§ Problem requirements
Write out, word for word and with no pictures, each line below from the one containing "Colleague: Lowers it" through the one containing "Scientist: Does R105E, in CDR3, help or hurt?", both included, and no other line.

§ Provided data
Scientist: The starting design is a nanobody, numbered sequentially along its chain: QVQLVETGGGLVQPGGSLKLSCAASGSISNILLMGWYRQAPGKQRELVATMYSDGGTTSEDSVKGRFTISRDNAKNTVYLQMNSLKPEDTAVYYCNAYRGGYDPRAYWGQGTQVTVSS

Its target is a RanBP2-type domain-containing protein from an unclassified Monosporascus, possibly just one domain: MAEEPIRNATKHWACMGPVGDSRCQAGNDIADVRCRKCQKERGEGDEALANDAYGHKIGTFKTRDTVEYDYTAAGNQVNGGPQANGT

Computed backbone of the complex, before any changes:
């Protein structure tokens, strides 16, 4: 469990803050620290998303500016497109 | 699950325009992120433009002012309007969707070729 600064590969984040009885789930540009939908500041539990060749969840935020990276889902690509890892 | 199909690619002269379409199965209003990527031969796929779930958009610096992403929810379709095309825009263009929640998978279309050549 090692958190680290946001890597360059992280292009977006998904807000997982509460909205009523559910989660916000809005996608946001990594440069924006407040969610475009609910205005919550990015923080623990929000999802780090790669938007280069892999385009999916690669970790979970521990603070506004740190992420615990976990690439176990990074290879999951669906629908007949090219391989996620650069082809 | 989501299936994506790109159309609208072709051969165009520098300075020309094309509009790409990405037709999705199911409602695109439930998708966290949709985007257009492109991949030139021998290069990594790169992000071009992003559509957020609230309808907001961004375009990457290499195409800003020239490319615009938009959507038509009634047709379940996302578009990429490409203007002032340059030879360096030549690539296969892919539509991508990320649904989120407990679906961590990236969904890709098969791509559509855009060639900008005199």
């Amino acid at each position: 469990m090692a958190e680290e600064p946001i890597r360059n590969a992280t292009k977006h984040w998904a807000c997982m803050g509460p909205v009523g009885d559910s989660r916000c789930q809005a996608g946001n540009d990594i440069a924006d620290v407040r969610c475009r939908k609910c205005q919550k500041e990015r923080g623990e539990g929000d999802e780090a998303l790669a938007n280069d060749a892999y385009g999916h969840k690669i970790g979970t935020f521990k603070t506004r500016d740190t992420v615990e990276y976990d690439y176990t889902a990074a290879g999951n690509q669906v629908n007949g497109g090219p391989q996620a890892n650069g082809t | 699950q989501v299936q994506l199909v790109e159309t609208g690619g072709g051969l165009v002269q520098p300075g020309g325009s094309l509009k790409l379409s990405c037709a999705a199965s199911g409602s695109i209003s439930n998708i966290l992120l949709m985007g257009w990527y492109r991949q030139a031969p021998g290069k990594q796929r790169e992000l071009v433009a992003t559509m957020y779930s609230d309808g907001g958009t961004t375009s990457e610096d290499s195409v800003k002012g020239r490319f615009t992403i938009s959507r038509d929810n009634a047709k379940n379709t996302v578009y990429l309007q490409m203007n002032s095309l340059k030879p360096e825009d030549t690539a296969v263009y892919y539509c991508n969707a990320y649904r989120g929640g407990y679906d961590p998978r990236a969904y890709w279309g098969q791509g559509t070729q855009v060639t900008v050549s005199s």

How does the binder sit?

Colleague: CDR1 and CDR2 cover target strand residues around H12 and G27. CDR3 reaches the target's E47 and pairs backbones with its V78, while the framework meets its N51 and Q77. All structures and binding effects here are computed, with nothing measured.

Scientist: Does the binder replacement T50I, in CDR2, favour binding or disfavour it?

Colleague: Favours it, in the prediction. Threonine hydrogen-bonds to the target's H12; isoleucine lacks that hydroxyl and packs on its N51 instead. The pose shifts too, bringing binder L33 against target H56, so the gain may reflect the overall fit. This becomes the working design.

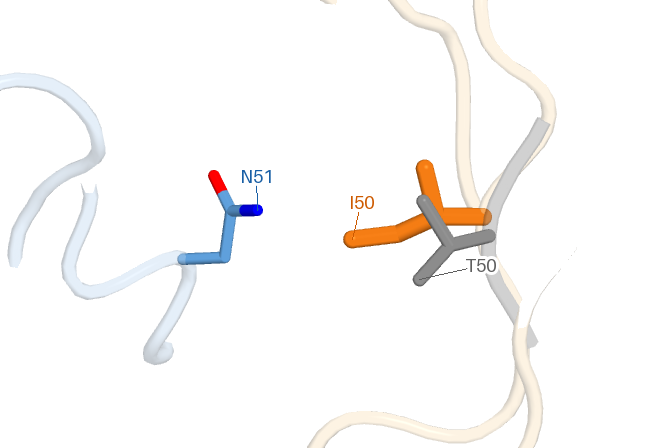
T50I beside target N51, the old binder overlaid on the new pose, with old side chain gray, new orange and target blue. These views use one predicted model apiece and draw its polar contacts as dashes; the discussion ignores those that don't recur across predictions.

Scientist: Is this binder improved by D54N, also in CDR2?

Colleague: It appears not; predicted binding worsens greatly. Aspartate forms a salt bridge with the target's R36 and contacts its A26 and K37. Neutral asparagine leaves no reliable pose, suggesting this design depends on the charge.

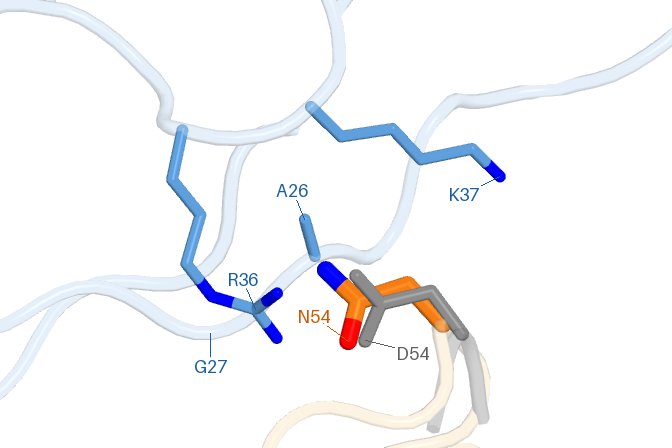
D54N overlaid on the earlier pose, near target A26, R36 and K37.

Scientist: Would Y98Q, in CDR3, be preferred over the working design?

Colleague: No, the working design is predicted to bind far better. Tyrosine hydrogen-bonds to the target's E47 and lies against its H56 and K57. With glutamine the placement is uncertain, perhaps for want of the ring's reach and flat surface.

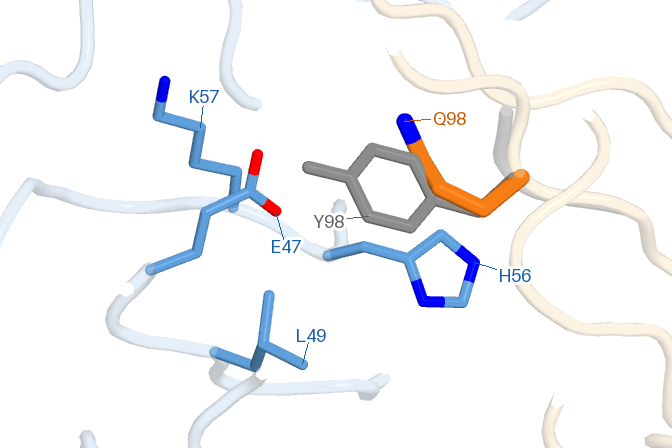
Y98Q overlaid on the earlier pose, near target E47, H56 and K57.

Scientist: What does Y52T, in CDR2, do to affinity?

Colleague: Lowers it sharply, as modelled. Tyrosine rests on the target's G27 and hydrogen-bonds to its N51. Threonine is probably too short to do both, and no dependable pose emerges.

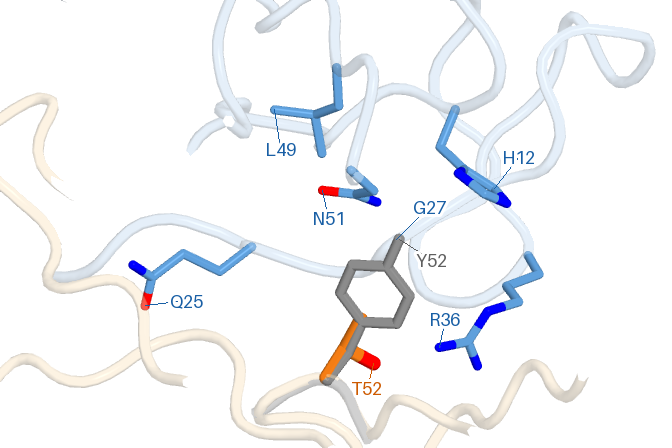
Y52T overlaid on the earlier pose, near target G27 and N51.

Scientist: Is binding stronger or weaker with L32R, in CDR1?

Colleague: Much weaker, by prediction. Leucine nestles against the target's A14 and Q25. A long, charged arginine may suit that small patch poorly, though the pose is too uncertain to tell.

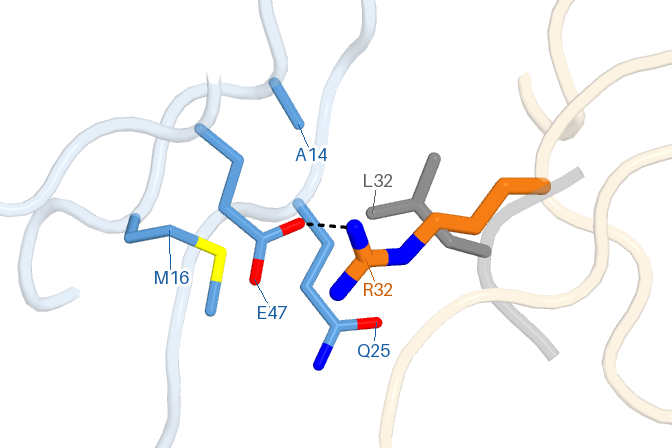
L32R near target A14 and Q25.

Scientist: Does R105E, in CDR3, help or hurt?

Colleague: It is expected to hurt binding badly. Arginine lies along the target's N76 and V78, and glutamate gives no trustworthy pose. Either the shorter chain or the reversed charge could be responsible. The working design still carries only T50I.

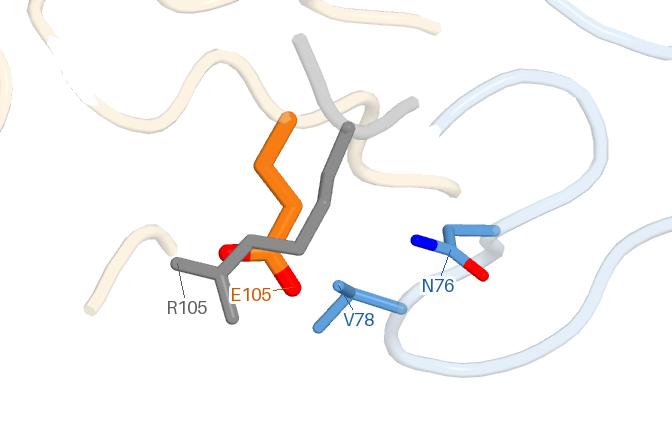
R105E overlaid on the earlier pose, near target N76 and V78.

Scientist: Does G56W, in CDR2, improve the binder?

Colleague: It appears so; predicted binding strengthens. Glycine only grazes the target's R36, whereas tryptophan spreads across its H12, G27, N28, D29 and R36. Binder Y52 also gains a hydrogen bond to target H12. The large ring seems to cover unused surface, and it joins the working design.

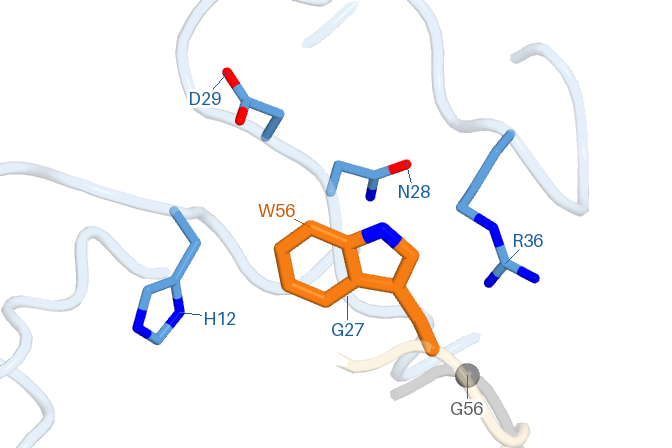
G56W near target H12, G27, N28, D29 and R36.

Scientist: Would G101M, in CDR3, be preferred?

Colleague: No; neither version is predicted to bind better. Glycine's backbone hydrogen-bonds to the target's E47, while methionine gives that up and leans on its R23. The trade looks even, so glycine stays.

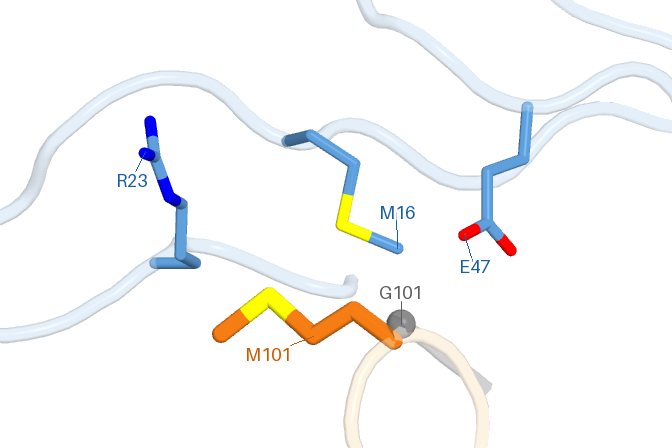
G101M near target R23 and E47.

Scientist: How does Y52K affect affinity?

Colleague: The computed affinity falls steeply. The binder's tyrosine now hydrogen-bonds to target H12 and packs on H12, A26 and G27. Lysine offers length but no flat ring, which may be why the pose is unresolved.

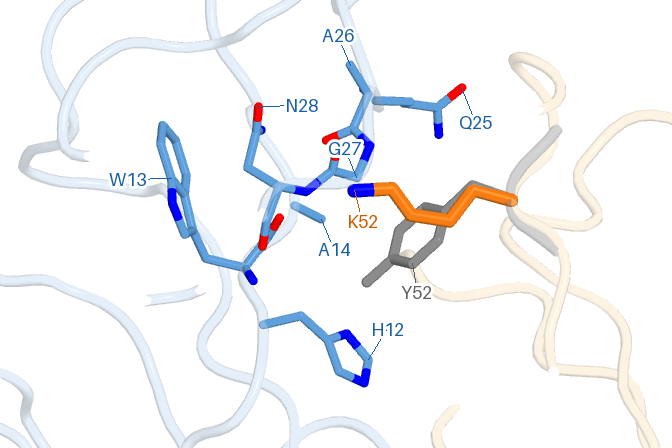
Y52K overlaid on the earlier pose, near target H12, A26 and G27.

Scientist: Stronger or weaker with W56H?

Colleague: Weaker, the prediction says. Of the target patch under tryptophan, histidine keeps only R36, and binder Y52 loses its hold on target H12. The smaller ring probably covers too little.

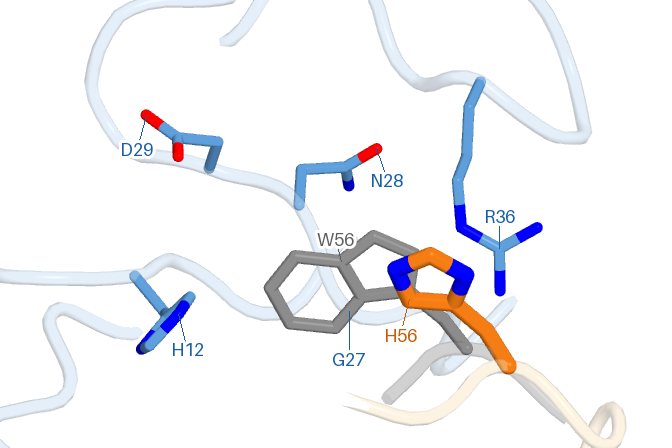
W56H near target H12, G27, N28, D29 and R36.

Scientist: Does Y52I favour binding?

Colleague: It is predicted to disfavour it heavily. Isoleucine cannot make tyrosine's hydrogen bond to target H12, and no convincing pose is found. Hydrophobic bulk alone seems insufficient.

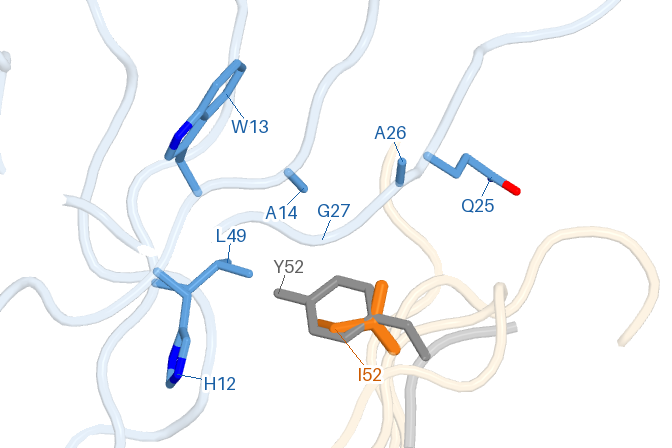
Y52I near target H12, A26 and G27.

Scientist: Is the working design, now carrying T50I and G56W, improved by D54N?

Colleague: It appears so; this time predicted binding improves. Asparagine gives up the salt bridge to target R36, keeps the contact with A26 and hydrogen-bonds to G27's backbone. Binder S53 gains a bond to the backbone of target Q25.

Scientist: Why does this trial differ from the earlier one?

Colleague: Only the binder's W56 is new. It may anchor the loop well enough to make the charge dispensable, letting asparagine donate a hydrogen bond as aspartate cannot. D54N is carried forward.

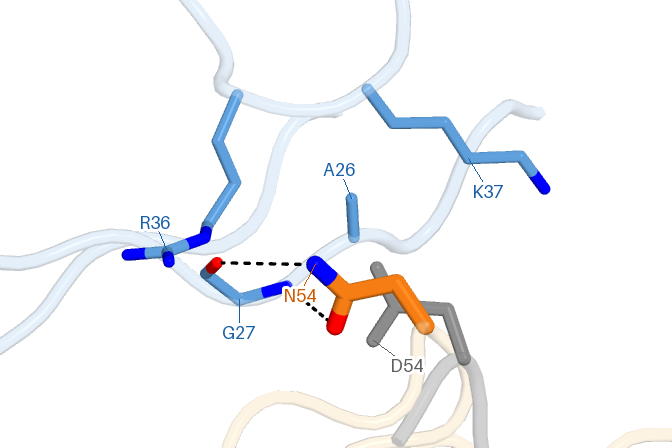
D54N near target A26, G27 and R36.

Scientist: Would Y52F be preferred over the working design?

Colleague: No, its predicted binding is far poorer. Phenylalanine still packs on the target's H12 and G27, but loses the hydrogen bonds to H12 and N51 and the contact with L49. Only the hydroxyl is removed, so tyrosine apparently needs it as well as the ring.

§ Task response
Colleague: Lowers it sharply, as modelled. Tyrosine rests on the target's G27 and hydrogen-bonds to its N51. Threonine is probably too short to do both, and no dependable pose emerges.

Y52T overlaid on the earlier pose, near target G27 and N51.

Scientist: Is binding stronger or weaker with L32R, in CDR1?

Colleague: Much weaker, by prediction. Leucine nestles against the target's A14 and Q25. A long, charged arginine may suit that small patch poorly, though the pose is too uncertain to tell.

L32R near target A14 and Q25.

Scientist: Does R105E, in CDR3, help or hurt?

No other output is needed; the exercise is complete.